From a profitability perspective, Flexport likely lags the field. The firm posted profits of $37 million last year, a rarity among venture-backed businesses but modest compared to established players. For reference, KN logged $10.3 billion. As Flexport invests heavily in technology, Petersen expects to run at a loss.
This may present Flexport’s most significant risk in the coming years. Though its newest raise provides additional runway, it will not last forever. Given the company has already raised $2.2 billion and that Petersen’s stake is mooted at just 9%, another private financing appears unlikely. And yet the public markets may not view the company kindly. The same logistics expert said:
At its core, it is a good business that could be worth much less. If it gets revalued in the public markets and stock compensation plummets, that could lead to a talent exodus.
Looking at Flexport’s figures, the logical conclusion is that it is priced less on numbers than narrative. The firm’s recent investors presumably believe there is a good chance that Petersen will succeed in building the definitive platform for global trade – and that if he does so, comparisons to fusty freight forwarders cease to hold.
In a conversation with Garry Tan, Petersen discussed Flexport’s valuation:
I think the $8 billion valuation is not really real. Within that, there’s some probability that we’re worth $80 billion and another probability we’re worth $800 [billion], and another probability that we’re worth zero.
Every valuation is, to some extent, probabilistic. But more than many other companies, Flexport’s current benchmark feels like the result of the expected value game Petersen described. An $8 billion mark wouldn’t hold in the public markets, but if you believe there’s a 5% chance it becomes the default infrastructural layer for tracking the world’s freight, it may look like a steal. The company is an outlier and is valued as such.

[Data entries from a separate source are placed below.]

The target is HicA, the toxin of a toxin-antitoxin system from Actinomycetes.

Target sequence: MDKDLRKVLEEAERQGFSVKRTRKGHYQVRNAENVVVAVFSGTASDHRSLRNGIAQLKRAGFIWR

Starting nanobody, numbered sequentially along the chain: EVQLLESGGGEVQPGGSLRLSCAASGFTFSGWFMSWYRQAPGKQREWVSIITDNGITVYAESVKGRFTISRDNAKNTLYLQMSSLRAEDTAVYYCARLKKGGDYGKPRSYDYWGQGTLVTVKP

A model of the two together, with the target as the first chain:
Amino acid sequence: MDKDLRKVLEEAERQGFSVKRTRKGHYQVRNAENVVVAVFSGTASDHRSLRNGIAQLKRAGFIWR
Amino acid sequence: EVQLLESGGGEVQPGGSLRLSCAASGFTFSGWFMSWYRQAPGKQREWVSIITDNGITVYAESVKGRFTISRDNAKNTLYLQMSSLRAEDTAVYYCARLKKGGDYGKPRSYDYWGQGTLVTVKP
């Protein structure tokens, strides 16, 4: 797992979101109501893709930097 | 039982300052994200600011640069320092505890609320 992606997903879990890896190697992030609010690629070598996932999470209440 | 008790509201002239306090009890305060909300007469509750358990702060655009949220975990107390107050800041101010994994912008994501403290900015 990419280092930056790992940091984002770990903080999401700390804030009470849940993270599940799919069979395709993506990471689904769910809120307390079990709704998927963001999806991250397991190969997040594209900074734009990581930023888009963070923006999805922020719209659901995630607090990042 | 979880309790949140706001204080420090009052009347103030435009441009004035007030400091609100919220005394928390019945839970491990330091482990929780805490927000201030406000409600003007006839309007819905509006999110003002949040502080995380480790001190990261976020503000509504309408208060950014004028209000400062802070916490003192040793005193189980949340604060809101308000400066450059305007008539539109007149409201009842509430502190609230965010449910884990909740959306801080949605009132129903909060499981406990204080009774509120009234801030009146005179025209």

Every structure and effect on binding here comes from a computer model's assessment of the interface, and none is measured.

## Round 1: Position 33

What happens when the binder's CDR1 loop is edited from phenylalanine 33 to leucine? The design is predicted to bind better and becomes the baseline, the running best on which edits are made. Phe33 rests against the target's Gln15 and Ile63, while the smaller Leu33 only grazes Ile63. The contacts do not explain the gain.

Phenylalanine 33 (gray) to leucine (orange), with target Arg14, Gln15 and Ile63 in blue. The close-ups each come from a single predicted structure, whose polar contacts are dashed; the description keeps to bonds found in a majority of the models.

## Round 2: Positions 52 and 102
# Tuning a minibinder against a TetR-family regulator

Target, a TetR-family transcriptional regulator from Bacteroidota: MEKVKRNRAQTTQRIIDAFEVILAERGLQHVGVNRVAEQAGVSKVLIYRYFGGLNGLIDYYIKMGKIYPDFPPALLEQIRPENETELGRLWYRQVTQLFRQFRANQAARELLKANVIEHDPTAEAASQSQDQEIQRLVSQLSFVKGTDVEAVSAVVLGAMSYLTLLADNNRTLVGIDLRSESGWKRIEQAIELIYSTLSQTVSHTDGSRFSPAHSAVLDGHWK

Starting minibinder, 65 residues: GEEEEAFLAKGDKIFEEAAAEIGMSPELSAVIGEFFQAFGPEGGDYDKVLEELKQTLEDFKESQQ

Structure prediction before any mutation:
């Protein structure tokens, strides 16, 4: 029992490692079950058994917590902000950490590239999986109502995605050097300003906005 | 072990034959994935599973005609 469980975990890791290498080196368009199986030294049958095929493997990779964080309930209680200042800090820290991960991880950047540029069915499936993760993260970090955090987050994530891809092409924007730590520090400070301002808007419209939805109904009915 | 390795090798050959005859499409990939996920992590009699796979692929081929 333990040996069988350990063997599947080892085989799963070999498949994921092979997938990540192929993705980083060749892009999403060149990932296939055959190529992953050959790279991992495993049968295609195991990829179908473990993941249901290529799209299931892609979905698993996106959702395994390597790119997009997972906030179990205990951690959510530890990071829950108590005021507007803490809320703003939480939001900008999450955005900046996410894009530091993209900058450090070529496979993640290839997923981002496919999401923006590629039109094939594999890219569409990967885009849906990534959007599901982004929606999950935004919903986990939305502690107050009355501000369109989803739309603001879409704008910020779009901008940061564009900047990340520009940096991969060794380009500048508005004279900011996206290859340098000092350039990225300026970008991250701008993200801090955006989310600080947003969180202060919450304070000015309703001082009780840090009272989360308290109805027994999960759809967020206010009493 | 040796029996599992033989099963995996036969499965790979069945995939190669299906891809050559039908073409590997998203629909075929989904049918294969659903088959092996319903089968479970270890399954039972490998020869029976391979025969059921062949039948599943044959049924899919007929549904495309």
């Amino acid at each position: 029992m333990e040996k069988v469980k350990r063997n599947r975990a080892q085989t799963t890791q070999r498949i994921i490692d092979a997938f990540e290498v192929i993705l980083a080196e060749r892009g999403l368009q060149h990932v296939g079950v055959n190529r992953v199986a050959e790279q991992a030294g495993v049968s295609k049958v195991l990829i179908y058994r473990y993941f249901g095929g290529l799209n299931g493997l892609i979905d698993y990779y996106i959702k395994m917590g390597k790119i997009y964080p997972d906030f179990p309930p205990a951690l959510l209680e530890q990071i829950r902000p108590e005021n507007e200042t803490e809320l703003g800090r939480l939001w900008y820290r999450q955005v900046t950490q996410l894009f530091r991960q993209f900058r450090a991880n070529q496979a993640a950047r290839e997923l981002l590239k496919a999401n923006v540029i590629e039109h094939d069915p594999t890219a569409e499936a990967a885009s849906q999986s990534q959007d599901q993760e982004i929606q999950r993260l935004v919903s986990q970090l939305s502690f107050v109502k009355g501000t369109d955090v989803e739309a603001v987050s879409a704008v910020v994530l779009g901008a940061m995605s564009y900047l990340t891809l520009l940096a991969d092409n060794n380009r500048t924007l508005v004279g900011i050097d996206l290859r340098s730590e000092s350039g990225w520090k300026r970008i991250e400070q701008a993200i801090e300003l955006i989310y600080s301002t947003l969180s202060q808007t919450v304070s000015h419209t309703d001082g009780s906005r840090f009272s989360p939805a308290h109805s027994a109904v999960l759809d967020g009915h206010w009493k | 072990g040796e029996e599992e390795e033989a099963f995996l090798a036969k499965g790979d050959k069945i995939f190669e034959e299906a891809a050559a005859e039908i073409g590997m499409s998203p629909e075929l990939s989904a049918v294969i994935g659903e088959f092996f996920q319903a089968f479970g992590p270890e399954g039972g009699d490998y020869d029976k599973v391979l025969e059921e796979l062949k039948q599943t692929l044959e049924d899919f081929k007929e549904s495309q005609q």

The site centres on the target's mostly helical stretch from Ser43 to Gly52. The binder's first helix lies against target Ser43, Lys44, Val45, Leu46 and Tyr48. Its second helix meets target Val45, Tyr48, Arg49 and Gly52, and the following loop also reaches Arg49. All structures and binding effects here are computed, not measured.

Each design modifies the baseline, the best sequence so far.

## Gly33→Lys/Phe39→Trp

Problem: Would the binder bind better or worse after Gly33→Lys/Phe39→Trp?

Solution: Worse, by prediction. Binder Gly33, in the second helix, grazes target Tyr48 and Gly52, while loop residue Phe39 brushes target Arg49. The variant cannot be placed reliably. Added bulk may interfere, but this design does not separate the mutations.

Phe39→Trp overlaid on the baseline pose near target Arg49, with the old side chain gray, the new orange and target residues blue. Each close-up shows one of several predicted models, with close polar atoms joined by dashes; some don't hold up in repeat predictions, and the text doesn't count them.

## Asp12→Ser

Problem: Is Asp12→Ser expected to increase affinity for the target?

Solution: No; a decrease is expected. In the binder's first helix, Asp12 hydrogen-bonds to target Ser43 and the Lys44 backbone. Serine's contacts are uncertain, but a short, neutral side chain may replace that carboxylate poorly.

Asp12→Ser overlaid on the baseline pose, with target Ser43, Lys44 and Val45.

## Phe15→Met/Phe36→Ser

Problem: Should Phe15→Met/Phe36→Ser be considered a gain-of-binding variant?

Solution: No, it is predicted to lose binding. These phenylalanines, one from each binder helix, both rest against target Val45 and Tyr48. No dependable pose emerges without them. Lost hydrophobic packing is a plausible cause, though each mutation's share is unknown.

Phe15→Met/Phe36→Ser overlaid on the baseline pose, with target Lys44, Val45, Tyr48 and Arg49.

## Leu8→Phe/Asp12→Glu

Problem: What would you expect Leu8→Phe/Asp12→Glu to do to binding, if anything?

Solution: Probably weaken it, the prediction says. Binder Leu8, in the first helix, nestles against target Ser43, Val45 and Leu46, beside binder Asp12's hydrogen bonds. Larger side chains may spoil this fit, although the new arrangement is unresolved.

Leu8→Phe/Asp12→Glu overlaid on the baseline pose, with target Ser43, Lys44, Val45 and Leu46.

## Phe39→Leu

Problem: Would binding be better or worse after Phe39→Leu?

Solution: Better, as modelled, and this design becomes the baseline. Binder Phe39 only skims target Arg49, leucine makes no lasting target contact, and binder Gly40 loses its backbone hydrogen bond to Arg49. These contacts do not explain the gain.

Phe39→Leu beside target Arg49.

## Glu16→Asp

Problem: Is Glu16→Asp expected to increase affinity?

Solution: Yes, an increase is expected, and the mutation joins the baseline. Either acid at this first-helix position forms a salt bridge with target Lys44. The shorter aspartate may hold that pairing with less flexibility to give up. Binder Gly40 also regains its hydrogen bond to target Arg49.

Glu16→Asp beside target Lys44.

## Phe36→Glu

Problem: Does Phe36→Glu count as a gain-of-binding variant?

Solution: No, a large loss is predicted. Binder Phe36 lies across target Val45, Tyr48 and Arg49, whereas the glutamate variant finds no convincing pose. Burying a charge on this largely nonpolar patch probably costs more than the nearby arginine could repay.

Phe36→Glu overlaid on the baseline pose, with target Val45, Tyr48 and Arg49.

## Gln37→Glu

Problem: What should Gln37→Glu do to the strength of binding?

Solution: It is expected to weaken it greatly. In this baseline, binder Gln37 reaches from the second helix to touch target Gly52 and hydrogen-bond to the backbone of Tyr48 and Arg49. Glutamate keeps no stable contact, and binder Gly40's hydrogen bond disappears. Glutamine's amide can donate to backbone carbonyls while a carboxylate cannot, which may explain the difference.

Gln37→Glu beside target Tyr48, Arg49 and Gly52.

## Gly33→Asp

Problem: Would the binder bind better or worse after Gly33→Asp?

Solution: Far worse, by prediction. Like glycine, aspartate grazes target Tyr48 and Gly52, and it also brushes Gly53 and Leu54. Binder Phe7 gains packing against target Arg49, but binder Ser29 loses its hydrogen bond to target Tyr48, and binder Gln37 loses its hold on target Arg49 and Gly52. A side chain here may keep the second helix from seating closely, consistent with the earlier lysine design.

Between 1770 and 1775, it took the Dutch East India company roughly 253 days to travel from Rotterdam to Indonesia. Today, a parcel could make the same journey in perhaps three days, representing a 98.8% reduction in transit time. From the perspective of our ancestors, we have achieved slow teleportation.
Flexport’s mission is to make this magic reliable by providing visibility into global trade. It is an ambitious goal, albeit one that does not always seem to fit the company’s current business model. And yet, few would bet against Petersen, the “armor-piercing shell,” the hedgehog returning again and again to the same problem: how to make the world and its contents move.